NVIDIA Corporation (NASDAQ:NVDA) released its third quarter earnings report after closing bell tonight, posting adjusted earnings of 39 cents per share on revenue of $1.23 billion, a 16% year over year increase. Analysts had been expecting earnings of 27 cents per share on $1.2 billion in revenue for the quarter.

NVIDIA Corporation Beats Earnings Estimates

In the same quarter last year, the company reported earnings of 26 cents per share, beating the consensus estimate, on $1.05 billion in revenue, which was just barely a miss compared to consensus.

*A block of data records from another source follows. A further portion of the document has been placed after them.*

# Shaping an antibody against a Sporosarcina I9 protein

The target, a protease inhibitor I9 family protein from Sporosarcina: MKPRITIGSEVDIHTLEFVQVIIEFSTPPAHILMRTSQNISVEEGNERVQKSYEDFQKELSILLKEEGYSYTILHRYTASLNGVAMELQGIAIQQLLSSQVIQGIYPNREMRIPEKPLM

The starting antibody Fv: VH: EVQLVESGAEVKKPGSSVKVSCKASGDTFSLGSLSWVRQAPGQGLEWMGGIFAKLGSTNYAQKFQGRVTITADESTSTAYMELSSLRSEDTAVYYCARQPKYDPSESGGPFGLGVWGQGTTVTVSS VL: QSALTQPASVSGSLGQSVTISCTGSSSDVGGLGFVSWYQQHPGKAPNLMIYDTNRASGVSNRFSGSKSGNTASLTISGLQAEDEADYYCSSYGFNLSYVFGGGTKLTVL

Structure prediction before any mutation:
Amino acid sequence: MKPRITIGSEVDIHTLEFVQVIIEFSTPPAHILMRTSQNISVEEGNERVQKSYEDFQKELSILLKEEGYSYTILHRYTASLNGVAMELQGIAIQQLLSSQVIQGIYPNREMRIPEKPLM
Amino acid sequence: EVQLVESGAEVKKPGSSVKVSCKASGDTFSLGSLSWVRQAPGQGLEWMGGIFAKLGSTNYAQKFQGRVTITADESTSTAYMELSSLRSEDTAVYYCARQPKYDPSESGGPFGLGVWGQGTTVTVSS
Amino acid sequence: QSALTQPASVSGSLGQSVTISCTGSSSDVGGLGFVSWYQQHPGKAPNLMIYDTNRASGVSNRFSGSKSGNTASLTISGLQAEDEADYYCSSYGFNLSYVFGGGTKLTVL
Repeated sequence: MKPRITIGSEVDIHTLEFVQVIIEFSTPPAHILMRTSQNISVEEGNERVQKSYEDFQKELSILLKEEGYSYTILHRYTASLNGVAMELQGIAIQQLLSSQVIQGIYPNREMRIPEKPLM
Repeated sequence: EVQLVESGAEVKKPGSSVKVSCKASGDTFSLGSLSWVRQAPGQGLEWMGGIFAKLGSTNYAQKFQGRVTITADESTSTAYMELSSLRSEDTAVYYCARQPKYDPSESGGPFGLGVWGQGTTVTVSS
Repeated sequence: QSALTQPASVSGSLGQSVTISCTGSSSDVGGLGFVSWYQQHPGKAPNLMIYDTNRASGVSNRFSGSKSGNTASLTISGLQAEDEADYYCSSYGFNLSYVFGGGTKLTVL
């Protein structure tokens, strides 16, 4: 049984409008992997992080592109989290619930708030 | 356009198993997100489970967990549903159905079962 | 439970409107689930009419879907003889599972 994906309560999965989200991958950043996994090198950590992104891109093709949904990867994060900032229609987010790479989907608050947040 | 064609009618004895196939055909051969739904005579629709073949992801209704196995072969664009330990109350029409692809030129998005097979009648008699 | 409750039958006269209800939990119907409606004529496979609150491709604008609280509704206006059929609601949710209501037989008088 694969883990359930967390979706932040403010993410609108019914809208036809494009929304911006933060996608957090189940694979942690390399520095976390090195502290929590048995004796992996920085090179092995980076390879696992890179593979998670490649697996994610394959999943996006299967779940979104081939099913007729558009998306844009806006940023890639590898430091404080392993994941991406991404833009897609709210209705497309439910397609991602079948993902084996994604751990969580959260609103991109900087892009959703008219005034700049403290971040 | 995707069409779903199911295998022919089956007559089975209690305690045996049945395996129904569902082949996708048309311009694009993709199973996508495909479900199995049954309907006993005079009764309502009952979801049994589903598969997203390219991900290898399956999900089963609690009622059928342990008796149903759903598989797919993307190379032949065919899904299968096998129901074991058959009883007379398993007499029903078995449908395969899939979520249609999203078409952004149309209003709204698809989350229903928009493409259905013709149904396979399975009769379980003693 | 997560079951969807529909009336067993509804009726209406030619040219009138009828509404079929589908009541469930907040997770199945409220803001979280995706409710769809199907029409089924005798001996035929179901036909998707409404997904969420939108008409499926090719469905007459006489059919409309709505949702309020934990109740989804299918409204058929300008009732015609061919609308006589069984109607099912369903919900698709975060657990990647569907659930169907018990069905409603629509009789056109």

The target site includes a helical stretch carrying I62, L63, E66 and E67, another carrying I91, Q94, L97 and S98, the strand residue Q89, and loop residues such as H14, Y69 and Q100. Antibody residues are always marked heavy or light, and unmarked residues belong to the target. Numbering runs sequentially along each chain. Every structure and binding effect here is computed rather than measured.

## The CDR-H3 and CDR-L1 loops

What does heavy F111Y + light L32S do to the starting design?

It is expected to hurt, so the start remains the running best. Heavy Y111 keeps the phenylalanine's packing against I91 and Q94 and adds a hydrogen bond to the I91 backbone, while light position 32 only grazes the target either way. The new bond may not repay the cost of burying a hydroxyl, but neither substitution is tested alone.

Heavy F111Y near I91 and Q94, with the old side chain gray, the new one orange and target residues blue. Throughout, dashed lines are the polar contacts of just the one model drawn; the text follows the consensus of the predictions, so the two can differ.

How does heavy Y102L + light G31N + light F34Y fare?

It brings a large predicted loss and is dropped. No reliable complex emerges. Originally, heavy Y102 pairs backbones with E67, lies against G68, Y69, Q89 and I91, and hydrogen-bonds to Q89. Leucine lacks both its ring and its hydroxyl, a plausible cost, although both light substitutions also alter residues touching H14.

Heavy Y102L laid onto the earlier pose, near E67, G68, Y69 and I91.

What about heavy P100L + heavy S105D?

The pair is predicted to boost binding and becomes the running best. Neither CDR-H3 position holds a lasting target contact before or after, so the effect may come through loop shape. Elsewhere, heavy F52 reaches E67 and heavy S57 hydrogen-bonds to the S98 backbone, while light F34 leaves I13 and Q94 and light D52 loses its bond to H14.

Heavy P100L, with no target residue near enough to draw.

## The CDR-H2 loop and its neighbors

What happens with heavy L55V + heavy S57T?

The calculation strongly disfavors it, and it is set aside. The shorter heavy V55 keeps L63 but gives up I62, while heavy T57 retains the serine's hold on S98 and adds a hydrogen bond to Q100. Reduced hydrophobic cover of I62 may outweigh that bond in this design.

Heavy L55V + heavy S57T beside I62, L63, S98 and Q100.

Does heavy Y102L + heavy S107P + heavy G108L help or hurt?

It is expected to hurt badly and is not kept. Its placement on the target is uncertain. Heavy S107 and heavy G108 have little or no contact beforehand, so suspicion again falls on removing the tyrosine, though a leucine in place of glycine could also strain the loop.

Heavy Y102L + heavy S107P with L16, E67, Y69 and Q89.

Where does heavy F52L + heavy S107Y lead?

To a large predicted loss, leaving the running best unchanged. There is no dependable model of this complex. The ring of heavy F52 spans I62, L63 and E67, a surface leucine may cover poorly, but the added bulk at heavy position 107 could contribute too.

Net earnings were 31 cents per share or $173 million, compared to 20 cents per share last year.

Business updates

During the quarter, NVIDIA launched its new gaming GPUs, extended its Maxwell-based processors and continued working with Tesla Motors INc (NASDAQ:TSLA) to push into the big data analytics market. The company also passed 6 million cars on the road with NVIDIA-powered infotainment systems.

“NVIDIA’s focus on creating visual computing platforms for datacenter, mobile and PC drove record revenue this quarter,” said NVIDIA President and CEO Jen-Hsun Huang in a statement. “Growth drivers have kicked in for us on several fronts. High-performance computing, virtualization and web service providers have created demand for our GPU-accelerated datacenter platforms. Automakers are using Tegra to help reinvent the driving experience. And our new Maxwell architecture is a giant leap forward that has triggered a major upgrade cycle by PC gamers.”

The company paid $46 million in cash dividends and received 16.8 million shares as part of a $310 repurchase agreement. NVIDIA expects to return about $600 million to shareholders in the 2016 fiscal year through a combination of share repurchases and dividends.

NVIDIA provides guidance

For the fourth fiscal quarter, NVIDIA expects revenue to be about $1.2 billion, plus or minus 2%. The company projects non-GAAP gross margins of between 55.2% and 55.5%, plus or minus 50 basis points. NVIDIA expects GAAP operating expenses to be between $470 million and non-GAAP operating expenses to be about $422 million, including litigation costs.

The company expects to spend between $40 million and $50 million on capital expenditures.